緩みそうな唇を噛み締める。喜びが体の奥から湧き上がってきて、もだえそうだ。
また会える。その事実が嬉しい。
目を瞑って言い聞かせる。
「来週が最後。来週が最後。これが最後だから」
喜びと切なさが入り混じる。こんな感情は初めてだ。持て余しそうなその感情に名前は付けたくないのに、私はもうその名を知ってしまっている。
たった一日、ほんの少しその優しさに触れただけなのに。
その時は一瞬なのね。
カイルさんに迷惑なこの感情の葬り方は分かってる。
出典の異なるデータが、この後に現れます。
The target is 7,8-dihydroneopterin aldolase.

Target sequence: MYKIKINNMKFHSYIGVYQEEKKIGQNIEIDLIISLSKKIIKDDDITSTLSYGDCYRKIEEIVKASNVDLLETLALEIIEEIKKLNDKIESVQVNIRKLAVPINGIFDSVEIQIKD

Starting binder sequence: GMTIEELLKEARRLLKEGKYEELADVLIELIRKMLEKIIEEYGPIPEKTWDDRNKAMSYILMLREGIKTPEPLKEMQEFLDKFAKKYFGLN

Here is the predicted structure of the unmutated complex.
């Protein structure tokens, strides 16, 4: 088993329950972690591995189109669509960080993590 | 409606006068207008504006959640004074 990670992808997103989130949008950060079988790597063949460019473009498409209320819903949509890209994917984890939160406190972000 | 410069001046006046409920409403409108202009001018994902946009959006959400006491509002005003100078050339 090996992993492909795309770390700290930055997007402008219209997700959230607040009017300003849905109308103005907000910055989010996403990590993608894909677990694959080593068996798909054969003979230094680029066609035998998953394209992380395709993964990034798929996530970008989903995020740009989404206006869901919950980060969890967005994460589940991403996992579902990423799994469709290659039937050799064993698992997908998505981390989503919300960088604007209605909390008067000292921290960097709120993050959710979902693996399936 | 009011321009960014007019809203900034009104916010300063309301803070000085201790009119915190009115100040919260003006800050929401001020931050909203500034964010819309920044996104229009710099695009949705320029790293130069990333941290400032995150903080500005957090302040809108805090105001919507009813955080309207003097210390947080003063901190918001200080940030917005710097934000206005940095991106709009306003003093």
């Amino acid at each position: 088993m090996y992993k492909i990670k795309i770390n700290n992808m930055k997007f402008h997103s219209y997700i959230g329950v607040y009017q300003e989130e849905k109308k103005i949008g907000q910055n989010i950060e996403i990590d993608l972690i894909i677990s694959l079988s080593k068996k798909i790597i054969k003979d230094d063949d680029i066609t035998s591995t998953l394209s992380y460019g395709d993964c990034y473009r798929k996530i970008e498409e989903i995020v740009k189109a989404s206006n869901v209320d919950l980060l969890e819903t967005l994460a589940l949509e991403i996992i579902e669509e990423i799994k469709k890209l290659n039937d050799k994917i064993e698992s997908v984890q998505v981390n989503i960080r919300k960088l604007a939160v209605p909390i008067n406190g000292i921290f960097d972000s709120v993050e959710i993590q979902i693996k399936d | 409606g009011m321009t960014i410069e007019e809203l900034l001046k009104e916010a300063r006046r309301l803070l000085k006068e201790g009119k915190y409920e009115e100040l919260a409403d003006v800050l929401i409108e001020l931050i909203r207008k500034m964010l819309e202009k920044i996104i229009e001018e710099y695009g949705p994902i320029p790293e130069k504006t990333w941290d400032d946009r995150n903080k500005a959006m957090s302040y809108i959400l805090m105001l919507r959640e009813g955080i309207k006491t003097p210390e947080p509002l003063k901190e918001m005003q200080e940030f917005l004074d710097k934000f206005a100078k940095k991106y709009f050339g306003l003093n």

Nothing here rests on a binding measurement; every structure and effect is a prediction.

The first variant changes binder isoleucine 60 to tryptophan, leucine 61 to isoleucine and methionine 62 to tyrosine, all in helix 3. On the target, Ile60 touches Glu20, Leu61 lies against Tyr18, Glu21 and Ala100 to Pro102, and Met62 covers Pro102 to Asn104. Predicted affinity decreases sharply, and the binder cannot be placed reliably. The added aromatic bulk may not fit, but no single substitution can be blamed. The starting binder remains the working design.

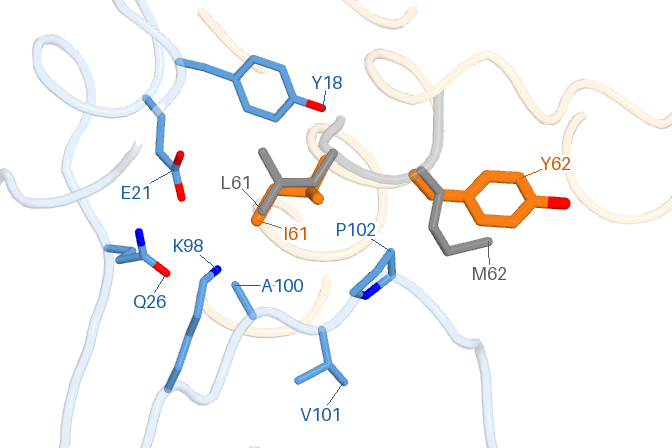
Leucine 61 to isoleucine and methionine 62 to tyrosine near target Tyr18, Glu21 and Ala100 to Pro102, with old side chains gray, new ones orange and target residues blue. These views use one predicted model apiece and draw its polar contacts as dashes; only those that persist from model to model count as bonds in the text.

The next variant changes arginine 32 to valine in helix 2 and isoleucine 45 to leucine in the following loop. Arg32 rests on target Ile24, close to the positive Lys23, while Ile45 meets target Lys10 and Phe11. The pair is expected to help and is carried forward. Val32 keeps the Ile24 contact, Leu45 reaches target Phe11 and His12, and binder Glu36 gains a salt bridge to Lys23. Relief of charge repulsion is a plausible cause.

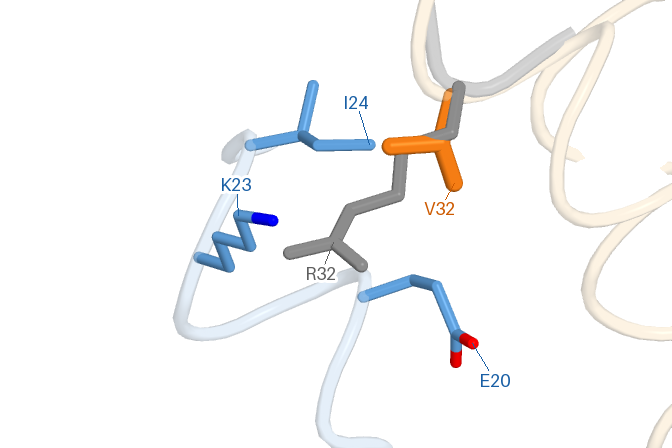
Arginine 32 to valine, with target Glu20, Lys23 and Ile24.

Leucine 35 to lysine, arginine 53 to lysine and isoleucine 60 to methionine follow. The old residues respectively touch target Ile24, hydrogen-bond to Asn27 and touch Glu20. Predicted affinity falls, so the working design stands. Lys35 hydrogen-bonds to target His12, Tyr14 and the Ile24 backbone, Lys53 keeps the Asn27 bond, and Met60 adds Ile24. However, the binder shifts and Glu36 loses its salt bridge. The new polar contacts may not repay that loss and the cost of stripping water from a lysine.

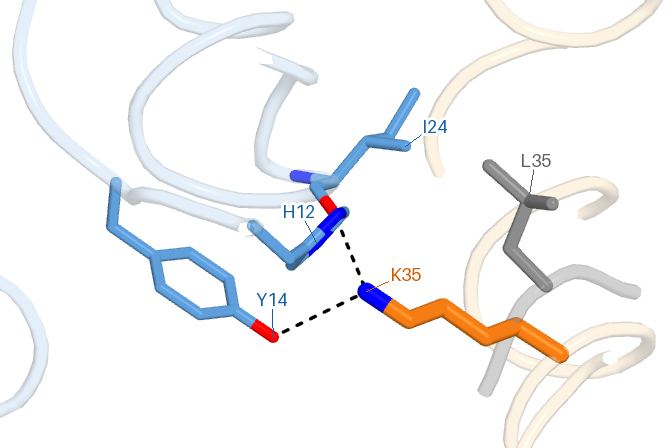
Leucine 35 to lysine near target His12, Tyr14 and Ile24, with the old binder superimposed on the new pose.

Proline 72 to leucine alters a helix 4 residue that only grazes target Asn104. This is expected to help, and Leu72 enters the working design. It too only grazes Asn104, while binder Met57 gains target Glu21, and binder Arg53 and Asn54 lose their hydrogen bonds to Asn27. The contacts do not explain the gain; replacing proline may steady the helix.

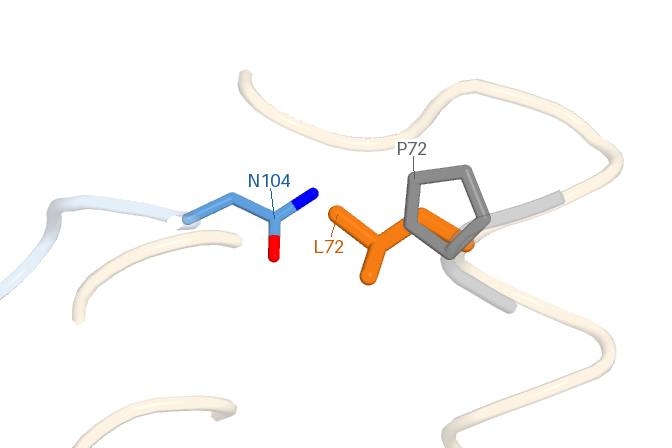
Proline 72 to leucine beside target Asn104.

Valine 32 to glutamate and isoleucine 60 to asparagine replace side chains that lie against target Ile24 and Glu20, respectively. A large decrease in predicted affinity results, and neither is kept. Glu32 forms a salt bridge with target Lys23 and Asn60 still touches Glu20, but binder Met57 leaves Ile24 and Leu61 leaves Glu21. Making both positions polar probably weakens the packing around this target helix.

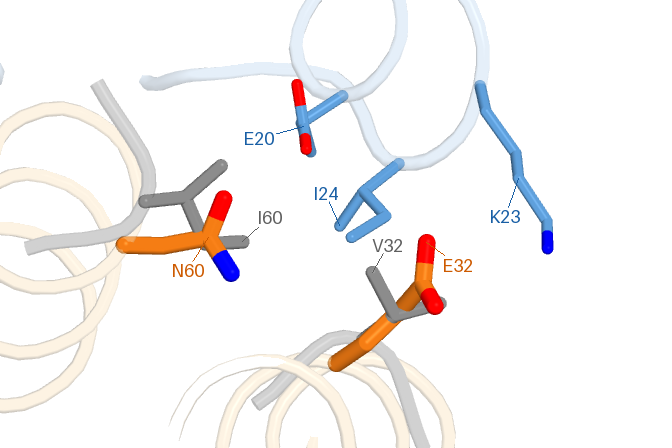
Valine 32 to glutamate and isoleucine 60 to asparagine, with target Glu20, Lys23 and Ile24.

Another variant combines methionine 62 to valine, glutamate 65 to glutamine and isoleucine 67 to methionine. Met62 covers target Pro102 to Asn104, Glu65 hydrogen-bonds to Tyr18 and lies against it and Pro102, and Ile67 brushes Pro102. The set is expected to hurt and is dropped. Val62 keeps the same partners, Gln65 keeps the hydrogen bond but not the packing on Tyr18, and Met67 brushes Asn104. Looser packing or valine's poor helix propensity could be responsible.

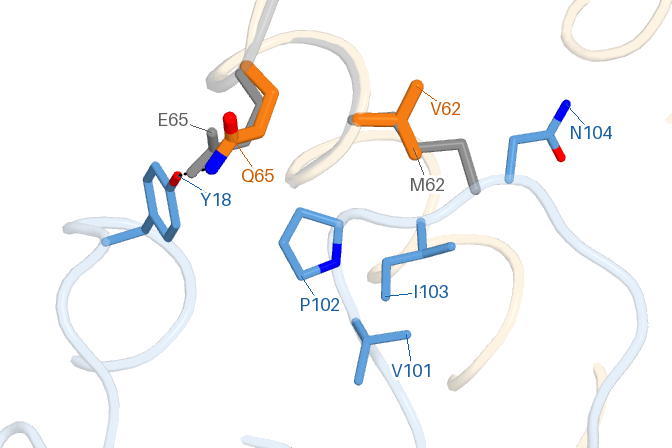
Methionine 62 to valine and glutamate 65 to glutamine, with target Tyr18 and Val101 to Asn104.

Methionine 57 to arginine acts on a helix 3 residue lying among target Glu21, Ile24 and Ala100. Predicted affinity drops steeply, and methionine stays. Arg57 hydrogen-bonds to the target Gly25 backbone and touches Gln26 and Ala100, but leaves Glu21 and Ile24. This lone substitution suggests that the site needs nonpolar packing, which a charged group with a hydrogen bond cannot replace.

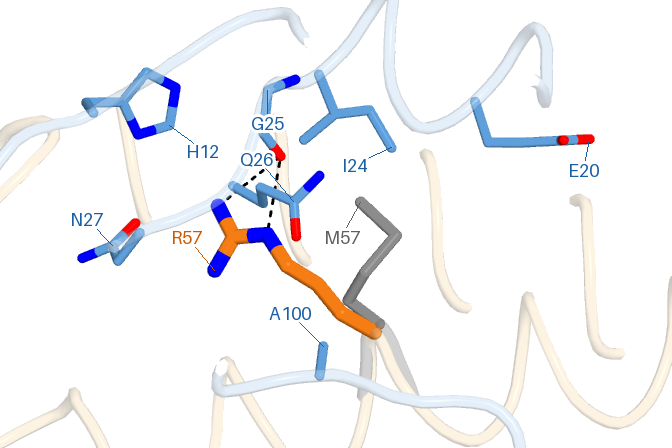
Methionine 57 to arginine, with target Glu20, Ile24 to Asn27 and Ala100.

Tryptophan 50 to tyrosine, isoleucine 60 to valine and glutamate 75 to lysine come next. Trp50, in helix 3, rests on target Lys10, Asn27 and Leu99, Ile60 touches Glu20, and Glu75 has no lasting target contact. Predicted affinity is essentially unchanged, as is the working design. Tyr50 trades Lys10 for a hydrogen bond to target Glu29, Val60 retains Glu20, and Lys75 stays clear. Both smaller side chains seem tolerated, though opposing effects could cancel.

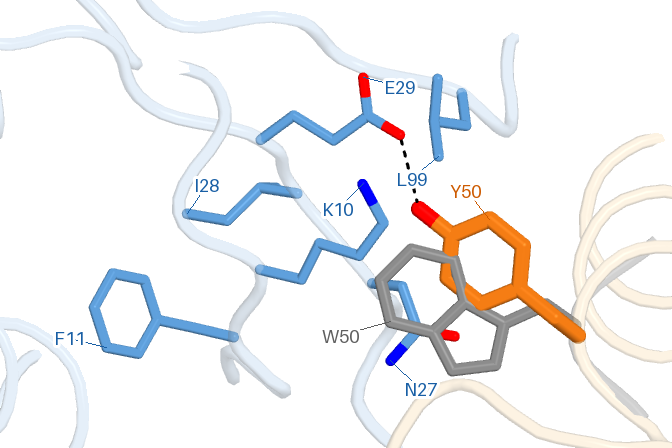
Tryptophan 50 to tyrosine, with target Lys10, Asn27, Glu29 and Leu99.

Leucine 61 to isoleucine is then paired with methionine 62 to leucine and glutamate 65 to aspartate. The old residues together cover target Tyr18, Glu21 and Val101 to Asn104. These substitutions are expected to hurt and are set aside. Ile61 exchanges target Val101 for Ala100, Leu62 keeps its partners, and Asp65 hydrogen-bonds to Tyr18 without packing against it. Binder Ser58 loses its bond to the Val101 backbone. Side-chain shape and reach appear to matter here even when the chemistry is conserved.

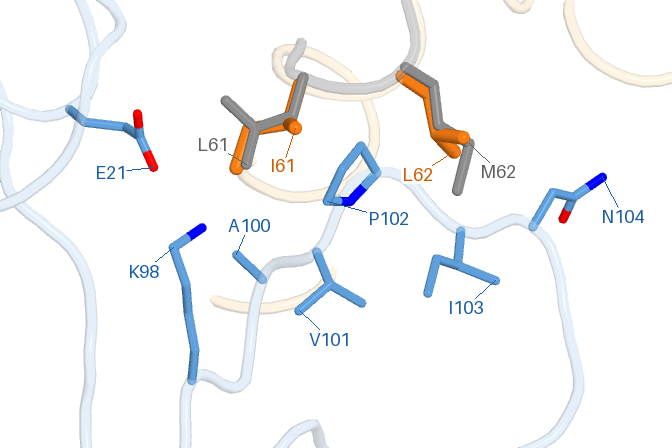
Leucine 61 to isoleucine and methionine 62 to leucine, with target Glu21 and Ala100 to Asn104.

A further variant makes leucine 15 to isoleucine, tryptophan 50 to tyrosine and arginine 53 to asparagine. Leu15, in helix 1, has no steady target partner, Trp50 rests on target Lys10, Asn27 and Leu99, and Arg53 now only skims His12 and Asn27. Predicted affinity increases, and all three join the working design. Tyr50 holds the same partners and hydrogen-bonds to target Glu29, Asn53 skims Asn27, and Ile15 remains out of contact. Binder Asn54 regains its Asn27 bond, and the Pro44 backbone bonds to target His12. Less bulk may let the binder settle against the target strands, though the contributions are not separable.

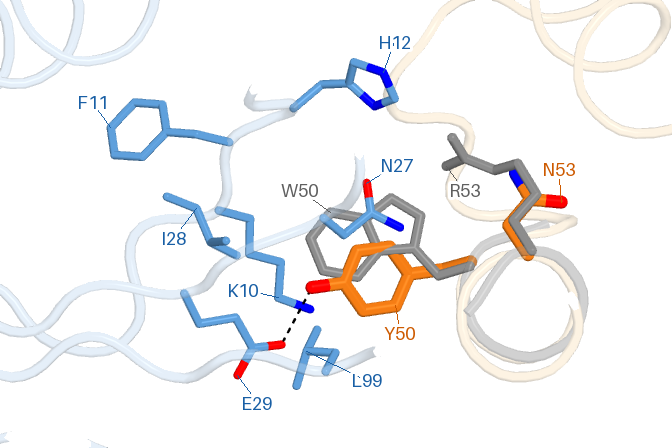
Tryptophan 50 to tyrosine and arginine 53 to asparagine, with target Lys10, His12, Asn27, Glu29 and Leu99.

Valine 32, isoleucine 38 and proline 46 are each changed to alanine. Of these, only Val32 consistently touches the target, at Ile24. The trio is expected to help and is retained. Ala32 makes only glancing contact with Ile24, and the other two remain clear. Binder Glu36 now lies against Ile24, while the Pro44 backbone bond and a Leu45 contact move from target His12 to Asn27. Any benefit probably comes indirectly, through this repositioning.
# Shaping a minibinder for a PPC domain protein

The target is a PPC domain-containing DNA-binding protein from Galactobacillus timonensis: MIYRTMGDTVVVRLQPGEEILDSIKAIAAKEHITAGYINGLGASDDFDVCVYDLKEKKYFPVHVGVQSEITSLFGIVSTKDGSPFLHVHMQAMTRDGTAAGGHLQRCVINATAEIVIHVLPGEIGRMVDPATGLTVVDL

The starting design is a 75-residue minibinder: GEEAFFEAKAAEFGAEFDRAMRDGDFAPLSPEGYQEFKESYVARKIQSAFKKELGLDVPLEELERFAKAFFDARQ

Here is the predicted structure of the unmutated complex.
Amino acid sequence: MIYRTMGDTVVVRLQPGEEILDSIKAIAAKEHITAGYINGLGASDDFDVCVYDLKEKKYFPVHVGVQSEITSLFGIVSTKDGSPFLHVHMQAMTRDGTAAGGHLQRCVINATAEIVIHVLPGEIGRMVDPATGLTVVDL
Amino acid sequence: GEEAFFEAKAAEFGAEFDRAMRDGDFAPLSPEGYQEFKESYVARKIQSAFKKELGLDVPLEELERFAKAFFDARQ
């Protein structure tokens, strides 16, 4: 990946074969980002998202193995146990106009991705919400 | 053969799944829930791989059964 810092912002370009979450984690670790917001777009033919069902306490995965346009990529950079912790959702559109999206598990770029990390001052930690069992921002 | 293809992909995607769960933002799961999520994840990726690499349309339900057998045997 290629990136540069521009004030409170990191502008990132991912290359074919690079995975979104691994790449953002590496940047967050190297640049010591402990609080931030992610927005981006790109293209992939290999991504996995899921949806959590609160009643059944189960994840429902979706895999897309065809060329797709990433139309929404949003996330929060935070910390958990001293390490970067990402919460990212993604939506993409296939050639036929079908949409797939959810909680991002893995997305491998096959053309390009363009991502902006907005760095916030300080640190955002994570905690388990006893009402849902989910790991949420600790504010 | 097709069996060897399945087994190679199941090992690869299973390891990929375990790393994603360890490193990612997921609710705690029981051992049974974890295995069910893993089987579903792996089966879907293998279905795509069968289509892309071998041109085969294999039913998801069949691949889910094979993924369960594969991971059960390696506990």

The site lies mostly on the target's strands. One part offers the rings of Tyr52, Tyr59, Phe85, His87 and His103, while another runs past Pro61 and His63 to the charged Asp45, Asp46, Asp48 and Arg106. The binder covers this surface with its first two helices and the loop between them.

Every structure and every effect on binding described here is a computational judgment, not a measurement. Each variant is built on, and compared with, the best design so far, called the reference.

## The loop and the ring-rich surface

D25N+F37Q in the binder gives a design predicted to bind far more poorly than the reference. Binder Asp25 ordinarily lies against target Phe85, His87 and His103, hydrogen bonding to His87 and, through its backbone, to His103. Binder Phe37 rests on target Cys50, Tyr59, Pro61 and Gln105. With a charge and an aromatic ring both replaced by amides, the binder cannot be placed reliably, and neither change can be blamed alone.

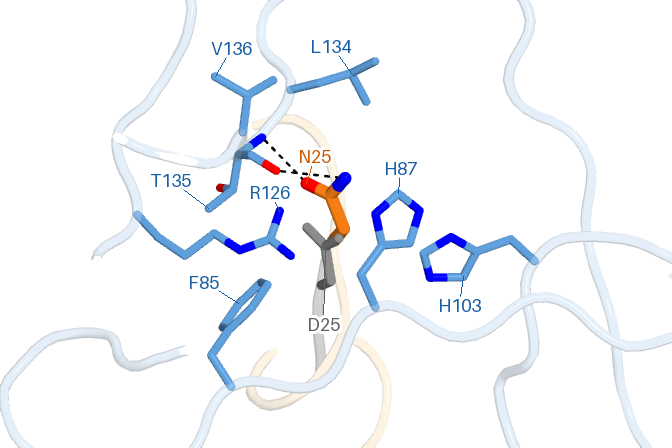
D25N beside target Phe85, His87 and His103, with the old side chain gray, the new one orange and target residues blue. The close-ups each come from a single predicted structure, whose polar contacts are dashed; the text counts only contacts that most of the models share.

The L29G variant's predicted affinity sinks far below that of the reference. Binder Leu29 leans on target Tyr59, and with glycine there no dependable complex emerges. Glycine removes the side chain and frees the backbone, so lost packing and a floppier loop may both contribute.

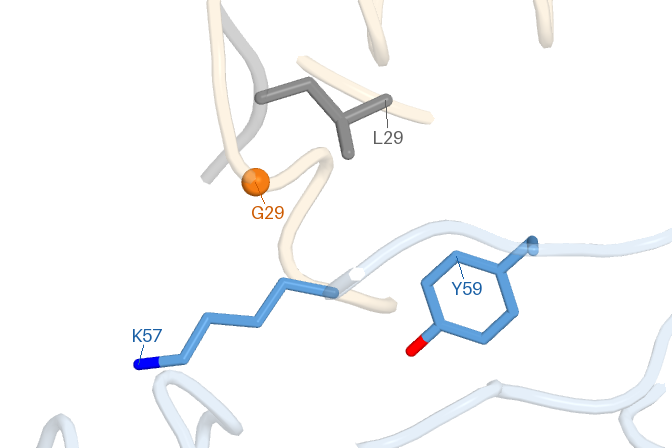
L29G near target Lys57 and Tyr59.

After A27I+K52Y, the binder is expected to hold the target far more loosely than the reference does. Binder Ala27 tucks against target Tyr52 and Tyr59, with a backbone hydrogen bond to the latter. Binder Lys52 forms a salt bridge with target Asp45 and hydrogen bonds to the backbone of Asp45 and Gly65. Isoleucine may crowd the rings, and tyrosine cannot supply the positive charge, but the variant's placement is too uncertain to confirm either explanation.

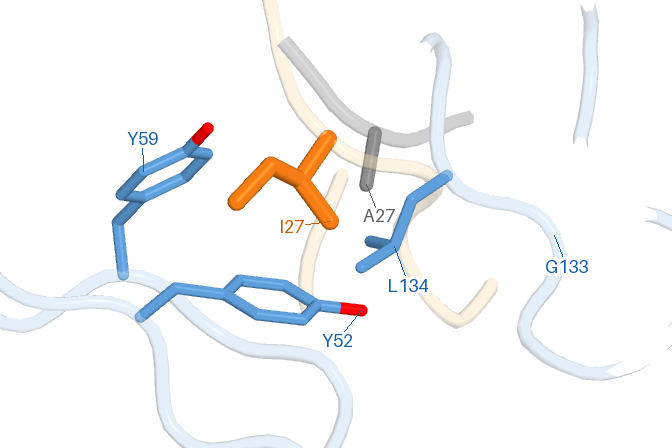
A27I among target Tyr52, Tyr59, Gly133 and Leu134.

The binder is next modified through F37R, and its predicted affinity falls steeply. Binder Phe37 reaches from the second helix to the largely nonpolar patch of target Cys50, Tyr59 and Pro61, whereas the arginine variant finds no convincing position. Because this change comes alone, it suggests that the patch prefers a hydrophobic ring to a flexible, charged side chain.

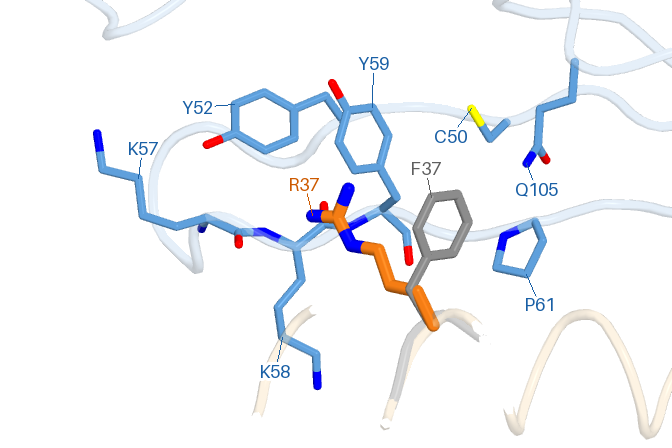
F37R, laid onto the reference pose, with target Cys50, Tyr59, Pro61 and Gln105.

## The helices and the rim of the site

きっと消してしまうべき。でもどうせ消すなら、来週会ってからでも間に合わないかな。
自分勝手な私を許してください。
抑えきれない感情が、目からこぼれ落ちる。
父も母も、祖父も祖母も。
どうやって相手の人と出会ったの?
特に祖母は、私と同じ魔女だったのに。
私が魔女じゃなかったら……。
涙を乱暴に手でぬぐった。
そんなことを考えても、私が魔女である事実は変わらない。私の魔法を必要としてくれる人も多いんだから。
ともかく、カイルさんに恩を仇で返すわけにはいかない。
ティアと呼ばれるあたたかさを思い出してしまったから、失うのは悲しいから、思い出だけほしい。思い出があればきっと頑張れる。
「最後。最後よ」
呪文のようにその単語を繰り返し口にする。たとえまた会いたいと思ってしまっても、諦められるように。